Patriot Mukmin expresses the sublime feeling that he gets when being submerged in nature, the refreshing breeze and magnificent landscape, the air that he breathes in this artwork. These physical experiences are strung together into a Spiritual Epiphany, unveiling the minuteness of human be- fore the unfolding grandness of nature.
In these moments, Islam recommends phrases for its believer to express these sublime feelings which are ‘Subhanallah’ which means ‘All praise to Allah’ or ‘Maasyaallah’ which means ‘Whatever Allah Wills’. These sentences are visualized in Kufi Calligraphy 36 times in Mukmin’s work, representing the artist’s Tasbih, a Dzikir in Praise of The Almighty.
Demi Waktu’ is an artwork by Rispul, a senior artist lecturing metal-crafts at ISI Yogyakarta. Calligraphic motives often appear in his artworks, as well as references to verses and concepts in Islam. This is because Rispul sees his artworks as an alternative medium for Da’wah, which is teaching through the Islamic point of view. The expression and artwork are intended to remind us of the passing and irreversibility of time. We should not waste our limited time on earth doing deeds without good purpose.
For Yogie Achmad Ginanjar his artworks entitled ‘Tension’ juxtaposes a spaceman against traditional arabesque pattern. These paintings represent the conflict and tension between modernity and Islam. As a Muslim and also an academic, the artist feels this conflict on a highly personal level.
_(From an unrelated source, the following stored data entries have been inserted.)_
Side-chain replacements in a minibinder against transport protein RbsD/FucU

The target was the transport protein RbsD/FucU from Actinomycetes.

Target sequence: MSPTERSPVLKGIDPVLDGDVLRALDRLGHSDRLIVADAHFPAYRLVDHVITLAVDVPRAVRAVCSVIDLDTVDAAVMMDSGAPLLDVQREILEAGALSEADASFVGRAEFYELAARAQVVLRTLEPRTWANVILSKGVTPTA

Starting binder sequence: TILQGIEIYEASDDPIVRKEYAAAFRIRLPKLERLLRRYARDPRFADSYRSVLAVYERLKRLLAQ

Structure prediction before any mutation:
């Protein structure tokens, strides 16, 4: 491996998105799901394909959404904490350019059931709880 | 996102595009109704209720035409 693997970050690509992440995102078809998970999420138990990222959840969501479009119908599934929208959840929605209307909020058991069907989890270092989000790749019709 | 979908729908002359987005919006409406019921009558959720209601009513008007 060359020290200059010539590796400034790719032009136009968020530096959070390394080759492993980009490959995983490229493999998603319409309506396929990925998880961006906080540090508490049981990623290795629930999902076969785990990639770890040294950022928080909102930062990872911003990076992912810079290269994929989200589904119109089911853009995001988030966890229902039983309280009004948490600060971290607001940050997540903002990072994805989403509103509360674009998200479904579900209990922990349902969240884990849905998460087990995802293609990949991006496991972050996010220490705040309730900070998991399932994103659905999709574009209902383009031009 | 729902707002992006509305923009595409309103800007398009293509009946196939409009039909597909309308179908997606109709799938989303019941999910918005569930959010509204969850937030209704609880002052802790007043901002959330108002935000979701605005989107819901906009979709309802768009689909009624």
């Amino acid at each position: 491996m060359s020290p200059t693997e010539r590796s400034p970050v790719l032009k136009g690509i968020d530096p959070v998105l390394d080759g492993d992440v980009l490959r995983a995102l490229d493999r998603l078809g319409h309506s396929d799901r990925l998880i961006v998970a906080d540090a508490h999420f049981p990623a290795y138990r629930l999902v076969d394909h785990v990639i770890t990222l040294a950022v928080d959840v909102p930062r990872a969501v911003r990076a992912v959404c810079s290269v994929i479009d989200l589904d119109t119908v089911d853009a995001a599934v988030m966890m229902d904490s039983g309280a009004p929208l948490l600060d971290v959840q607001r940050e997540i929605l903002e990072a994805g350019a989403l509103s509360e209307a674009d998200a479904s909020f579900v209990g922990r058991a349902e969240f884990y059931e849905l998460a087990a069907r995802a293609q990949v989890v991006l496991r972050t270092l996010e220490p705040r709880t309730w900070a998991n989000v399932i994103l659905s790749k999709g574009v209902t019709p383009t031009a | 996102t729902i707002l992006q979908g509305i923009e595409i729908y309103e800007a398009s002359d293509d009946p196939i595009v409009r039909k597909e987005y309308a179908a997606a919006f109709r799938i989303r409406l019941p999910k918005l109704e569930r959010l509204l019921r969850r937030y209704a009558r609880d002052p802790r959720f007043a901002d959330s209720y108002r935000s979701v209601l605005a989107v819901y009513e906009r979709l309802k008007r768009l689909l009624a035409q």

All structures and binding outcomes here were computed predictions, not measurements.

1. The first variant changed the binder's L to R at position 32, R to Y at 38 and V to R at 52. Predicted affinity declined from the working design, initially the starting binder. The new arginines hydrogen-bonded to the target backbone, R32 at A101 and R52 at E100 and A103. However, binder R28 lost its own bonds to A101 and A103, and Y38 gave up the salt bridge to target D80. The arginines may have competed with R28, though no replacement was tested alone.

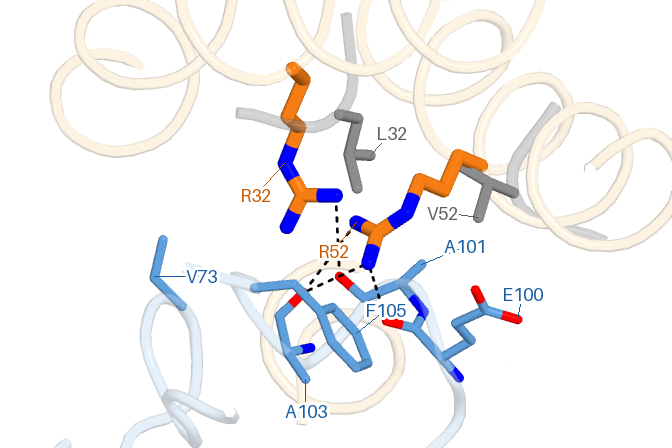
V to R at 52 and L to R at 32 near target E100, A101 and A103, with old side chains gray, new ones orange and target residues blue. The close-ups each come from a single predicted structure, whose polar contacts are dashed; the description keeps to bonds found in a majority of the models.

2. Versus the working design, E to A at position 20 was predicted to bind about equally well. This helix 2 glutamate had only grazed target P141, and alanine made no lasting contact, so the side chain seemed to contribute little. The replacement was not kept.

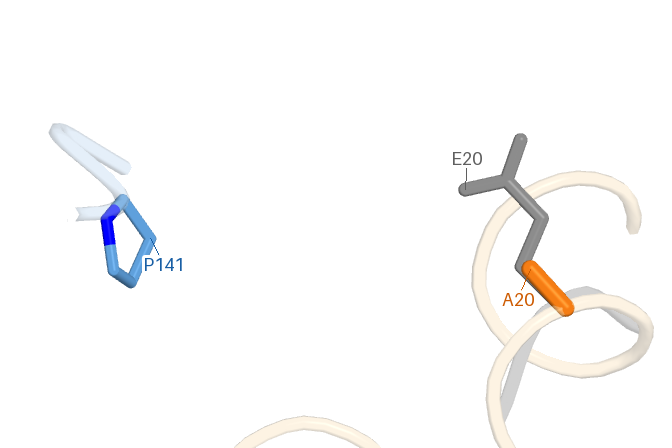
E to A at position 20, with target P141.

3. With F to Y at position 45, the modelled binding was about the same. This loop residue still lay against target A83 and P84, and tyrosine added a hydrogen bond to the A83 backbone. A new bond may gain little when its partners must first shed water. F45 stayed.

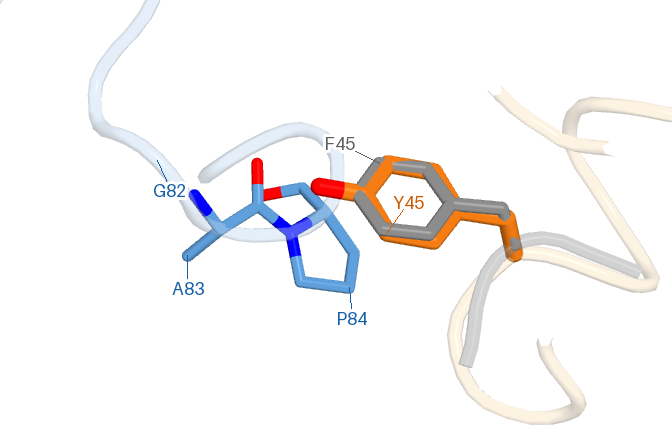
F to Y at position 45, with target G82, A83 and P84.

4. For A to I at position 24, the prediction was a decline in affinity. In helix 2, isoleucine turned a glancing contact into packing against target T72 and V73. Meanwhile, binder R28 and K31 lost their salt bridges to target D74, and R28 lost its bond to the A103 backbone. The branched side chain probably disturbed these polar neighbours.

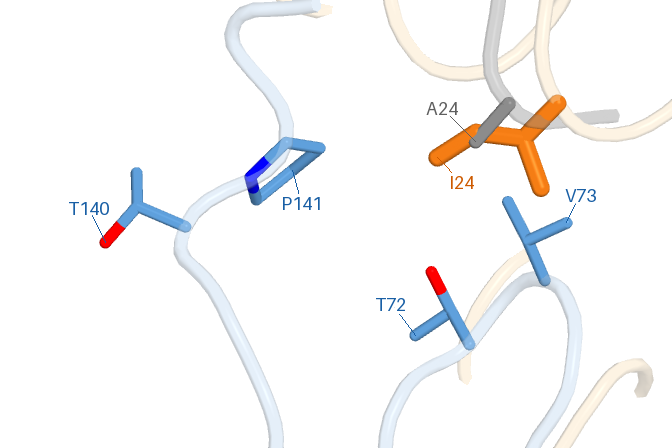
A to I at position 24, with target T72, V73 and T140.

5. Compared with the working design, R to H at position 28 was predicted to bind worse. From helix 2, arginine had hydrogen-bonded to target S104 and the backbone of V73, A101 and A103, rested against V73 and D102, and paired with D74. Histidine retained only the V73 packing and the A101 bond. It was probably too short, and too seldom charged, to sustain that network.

And finally, Agus Baqul’s paintings are full of movement and spontaneity, dynamic and almost abstracted. Unlike the conventional Islamic calligraphy that often employs elements of geometry, repetition, and arabesque his words have raw qualities in them, Agus is careful to write the phrase carefully with exact punctuation and markings because he believes that all Holy Verses given by The Divine should be spread across the world as truthful and faithful as possible.